Маноло, сидевший в кресле у пулемета, рядом с Фернандо, который все еще сжимал рукоятки фрикционов, Маноло, самый младший из братьев, стянул с головы шлем и расстегнул верхнюю пуговицу на курточке. Он словно показывал старшим братьям, что не станет жаловаться. Потом повернул голову вправо и щелкнул пальцем по фотографии молодой женщины.
— Так я ее и не нашел. А ведь здесь написано, что фотография сделана в Барселоне.
Пабло сел на пол танка и тоже стянул с головы шлем.
— В такие минуты надо думать о матери…
Около танка послышались голоса. Чем-то постучали в броню.
— Сдавайтесь! Мы не тронем ваши вонючие шкуры!
Маноло повернулся к старшему брату и сказал:
— Я не смогу думать о маме… Это очень трудно.
— Ладно. Думай о чем хочешь. Хоть об этой…
— Сдавайтесь! Наше командование гарантирует вам жизнь. Даем три минуты на размышление.
Это, видимо, говорил офицер. Тотчас снова послышался его голос, приказавший принести ворох виноградных лоз.
Пабло поднял голову и посмотрел в лицо советнику.

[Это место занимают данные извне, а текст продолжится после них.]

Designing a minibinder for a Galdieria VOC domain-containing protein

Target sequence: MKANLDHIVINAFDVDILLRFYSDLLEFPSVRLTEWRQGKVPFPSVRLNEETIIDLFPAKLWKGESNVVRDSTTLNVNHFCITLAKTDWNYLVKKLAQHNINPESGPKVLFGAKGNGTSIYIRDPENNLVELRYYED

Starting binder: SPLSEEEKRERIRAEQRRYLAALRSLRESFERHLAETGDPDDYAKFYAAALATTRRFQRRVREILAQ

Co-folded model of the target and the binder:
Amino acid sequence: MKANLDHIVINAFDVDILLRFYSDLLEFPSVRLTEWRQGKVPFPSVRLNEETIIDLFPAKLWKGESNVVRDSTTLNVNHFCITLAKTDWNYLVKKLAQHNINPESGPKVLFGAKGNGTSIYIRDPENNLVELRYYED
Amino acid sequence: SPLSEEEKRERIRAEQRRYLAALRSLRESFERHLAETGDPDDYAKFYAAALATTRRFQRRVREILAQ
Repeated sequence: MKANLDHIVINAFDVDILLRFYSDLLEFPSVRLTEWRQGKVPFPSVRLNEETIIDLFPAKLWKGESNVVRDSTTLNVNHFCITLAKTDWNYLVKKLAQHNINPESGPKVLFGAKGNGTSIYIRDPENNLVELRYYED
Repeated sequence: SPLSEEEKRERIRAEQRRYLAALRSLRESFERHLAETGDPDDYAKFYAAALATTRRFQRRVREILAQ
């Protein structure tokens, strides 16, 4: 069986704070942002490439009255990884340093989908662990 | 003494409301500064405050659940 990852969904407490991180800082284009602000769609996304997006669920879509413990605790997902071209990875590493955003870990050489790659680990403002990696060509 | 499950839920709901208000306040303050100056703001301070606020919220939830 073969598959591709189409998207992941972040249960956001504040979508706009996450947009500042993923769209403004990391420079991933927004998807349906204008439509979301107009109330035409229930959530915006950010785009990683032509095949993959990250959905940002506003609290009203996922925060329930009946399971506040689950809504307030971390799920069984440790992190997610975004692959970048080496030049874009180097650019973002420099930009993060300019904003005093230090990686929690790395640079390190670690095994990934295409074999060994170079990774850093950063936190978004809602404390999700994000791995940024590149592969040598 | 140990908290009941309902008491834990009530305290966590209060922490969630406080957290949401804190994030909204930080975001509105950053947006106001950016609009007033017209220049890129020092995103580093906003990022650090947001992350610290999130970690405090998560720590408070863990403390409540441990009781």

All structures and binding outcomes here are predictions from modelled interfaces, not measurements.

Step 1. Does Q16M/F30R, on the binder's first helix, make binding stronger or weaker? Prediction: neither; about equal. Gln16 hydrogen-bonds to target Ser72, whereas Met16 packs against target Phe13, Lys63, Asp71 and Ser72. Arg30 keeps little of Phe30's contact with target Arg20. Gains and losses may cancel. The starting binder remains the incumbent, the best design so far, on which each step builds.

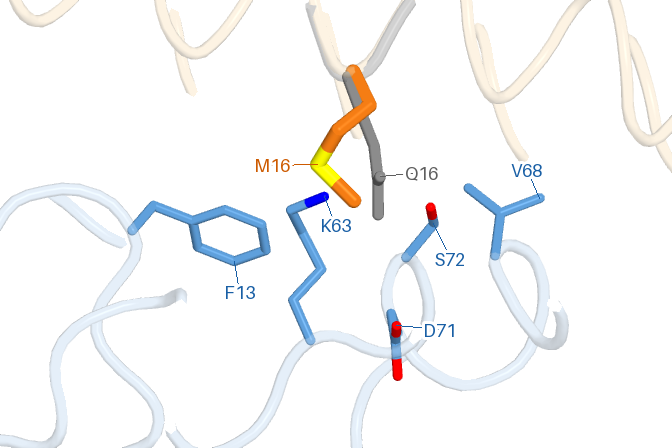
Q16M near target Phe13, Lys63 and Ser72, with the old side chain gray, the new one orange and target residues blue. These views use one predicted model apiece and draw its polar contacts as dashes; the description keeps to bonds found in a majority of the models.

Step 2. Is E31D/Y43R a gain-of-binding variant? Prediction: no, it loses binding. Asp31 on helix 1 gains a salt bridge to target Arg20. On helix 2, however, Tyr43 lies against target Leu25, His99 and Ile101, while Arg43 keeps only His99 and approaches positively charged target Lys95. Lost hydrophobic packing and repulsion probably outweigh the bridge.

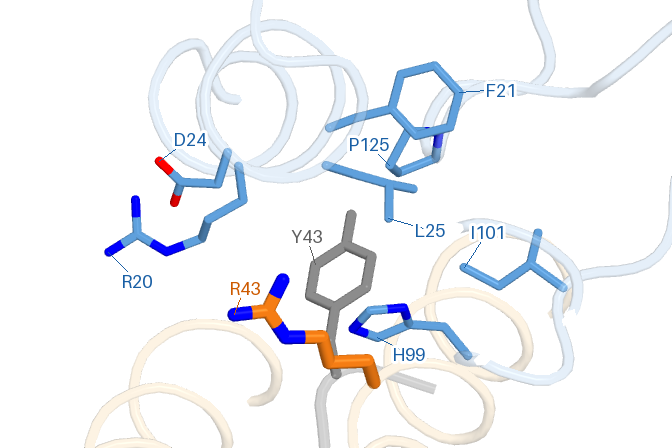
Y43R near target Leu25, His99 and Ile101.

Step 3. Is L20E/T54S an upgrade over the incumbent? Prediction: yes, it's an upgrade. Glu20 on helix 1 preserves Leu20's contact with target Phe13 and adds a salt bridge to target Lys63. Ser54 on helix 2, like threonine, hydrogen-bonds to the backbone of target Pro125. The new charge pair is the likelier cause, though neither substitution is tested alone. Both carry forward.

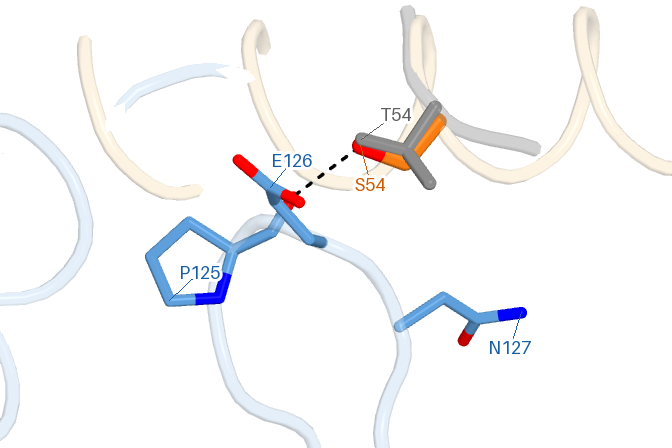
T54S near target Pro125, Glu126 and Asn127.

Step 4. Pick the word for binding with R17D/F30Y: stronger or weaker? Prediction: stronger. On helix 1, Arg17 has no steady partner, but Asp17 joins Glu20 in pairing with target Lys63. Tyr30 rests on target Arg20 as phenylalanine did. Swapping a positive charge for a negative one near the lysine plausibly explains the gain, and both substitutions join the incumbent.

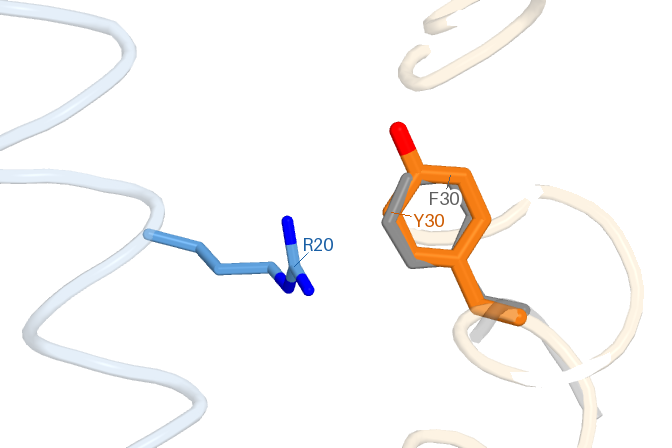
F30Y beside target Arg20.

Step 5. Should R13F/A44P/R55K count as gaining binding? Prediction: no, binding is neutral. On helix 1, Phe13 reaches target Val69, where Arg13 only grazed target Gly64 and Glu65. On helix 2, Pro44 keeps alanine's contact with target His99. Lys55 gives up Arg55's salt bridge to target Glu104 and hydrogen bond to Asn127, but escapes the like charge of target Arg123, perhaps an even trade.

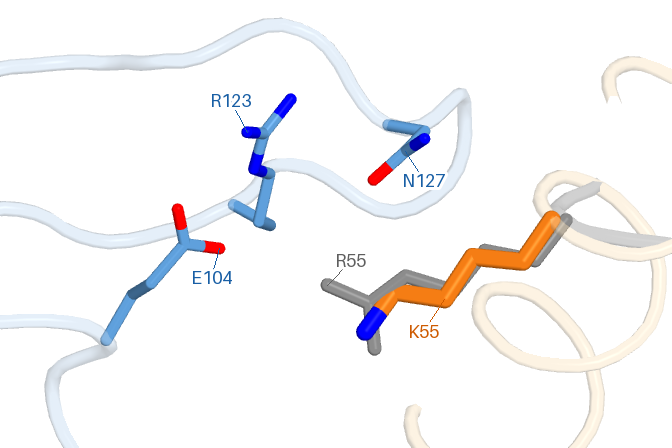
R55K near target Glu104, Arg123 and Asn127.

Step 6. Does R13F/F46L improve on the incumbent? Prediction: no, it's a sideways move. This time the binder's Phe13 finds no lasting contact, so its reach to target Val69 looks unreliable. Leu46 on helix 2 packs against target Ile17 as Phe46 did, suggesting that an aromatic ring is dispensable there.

— Ты ведешь себя, как настоящий испанец. Жаль, что никто не сможет передать нашей матери, что у нее было не трое, а четверо сыновей. Наше братство скреплено смертью. Наша мать будет очень страдать. Но это будет гордое страдание. Не каждой матери, Педро, выпадает на долю такое страдание и такая гордость. Жаль, что она не узнает, что у нее было не трое, а четверо сыновей. А сколько сыновей у твоей матери, Педро?
— Четырнадцать.
— Четырнадцать сыновей?
— Да.
— И все живы?
— Нет. Отец и шестеро моих братьев убиты в гражданскую войну. И еще четверо умерло от болезней, от голода.
— Жаль, — сказал Пабло, — что твоя мать не узнает, что у нее было не четырнадцать, а семнадцать сыновей.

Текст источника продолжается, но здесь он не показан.